29. Selling is overrated. Reason No. 1: We often sell potential multibagger winners that would more than make up for our losers. The greater the quality of the business, the greater the danger of selling too early.
30. Selling is overrated. Reason No. 2: Outside of superannuation, selling kicks in voluntary taxes.
31. Selling is overrated. Reason No. 3: Fees.
32. In the hands of a good storyteller, almost every stock looks like a winner. Assume you’re not hearing the whole story.
33. A question to ask before buying a stock: “What’s my competitive advantage on this stock? Do I really know something the market doesn’t?” The more specific the advantage, the better.
34. Sweat the big stuff.
35. Most of us are too enamored with “so you’re saying there’s a chance” opportunities. A Hail Mary belongs in the pew — not in the brokerage account.
36. A great rule of thumb for buying a house (the biggest single investment most of us will ever make), from fellow US Fool Buck Hartzell back in 2005: “If a home is selling for 150 times the monthly rent (or less), it’s generally a good deal. If it’s selling for more than 200 times the monthly rent of a comparable property, you’re better off renting.”

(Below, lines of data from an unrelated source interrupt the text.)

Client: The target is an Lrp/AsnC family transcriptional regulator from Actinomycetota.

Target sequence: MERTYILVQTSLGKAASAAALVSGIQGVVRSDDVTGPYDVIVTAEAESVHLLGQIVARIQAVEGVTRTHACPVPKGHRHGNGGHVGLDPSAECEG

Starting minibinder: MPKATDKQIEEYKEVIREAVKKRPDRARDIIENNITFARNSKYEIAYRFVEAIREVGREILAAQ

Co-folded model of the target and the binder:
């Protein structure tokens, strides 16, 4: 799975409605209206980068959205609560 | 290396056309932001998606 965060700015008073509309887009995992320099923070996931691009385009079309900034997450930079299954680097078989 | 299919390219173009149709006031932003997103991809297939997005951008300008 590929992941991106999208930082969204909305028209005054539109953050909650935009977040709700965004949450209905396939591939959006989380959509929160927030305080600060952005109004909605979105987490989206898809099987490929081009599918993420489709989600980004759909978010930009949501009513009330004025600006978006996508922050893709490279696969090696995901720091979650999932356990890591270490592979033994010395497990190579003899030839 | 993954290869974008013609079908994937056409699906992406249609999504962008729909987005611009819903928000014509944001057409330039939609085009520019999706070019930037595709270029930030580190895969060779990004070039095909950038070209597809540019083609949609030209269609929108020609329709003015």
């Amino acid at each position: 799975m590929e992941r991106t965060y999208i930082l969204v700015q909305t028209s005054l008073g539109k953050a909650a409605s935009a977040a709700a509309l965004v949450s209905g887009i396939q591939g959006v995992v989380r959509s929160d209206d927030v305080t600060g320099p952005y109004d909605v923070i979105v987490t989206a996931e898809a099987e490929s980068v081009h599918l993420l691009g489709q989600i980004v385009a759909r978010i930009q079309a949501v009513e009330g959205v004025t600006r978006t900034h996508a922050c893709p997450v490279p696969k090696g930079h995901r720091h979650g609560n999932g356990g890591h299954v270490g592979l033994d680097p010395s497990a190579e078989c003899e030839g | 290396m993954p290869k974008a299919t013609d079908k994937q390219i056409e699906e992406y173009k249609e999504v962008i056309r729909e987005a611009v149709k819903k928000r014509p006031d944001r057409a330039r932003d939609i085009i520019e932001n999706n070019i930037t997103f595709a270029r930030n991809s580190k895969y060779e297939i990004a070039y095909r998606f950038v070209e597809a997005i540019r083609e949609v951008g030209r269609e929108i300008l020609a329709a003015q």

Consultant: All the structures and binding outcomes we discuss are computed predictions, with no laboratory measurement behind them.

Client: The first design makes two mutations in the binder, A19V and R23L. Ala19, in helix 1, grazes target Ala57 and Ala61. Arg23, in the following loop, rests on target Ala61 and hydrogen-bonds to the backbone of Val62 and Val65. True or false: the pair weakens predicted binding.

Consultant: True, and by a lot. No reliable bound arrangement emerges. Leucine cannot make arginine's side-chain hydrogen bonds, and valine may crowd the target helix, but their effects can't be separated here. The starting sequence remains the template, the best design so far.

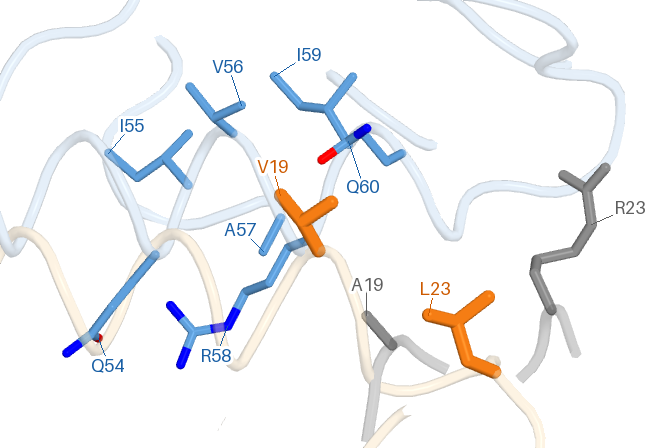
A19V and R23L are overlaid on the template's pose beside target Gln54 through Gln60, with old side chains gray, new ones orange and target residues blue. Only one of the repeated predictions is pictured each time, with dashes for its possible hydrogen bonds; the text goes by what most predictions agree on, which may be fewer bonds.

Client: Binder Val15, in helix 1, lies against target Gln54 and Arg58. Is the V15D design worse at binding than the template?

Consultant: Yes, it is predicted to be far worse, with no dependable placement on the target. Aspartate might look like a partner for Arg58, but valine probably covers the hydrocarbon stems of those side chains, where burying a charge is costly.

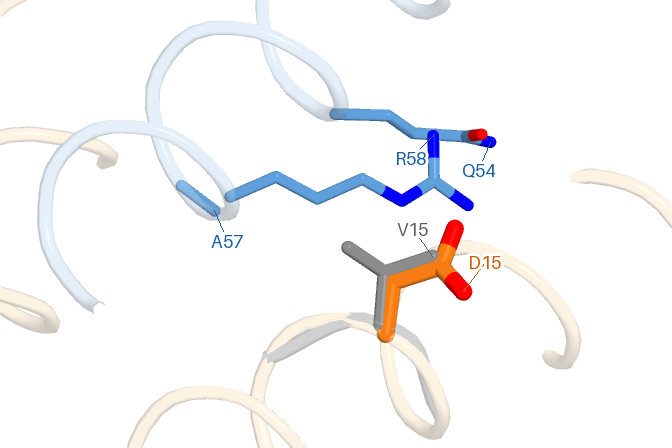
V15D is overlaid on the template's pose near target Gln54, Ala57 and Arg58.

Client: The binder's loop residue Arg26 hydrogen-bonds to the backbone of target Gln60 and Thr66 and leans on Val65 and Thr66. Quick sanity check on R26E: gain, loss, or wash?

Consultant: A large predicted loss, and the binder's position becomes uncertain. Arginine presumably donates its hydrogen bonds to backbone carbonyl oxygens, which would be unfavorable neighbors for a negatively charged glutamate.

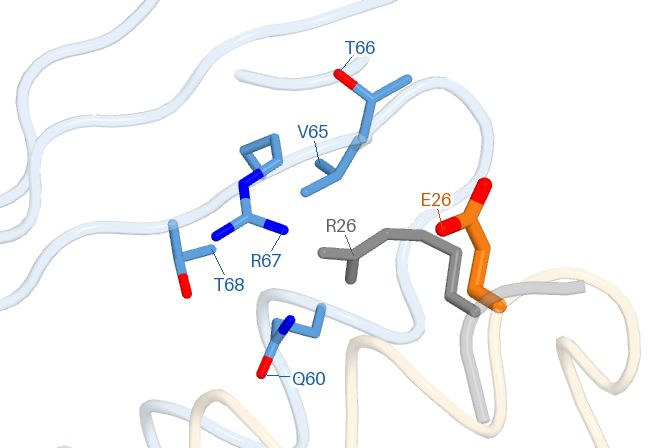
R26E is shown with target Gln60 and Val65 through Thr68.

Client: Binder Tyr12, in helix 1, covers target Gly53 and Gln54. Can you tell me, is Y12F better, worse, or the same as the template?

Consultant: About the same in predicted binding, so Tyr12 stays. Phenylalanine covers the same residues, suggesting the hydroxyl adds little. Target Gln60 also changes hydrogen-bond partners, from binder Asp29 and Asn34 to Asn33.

37. One of the toughest facts about investing is that a proper track record takes decades. Charlatans can do quite well for years and years. This is potentially dangerous for our assessment of ourselves and of others. Focusing on process, rather than results, helps.
38. Price matters. A great company can be a great big loss for you if you pay too much. Campbell Brothers Limited (ASX: CPB) is a great company, but was it really worth buying at $69 and above? (Hint: it’s now trading at $54.81)
39. When applicable, use the tax system to your advantage. Investing through Australia’s superannuation system can be a huge boon.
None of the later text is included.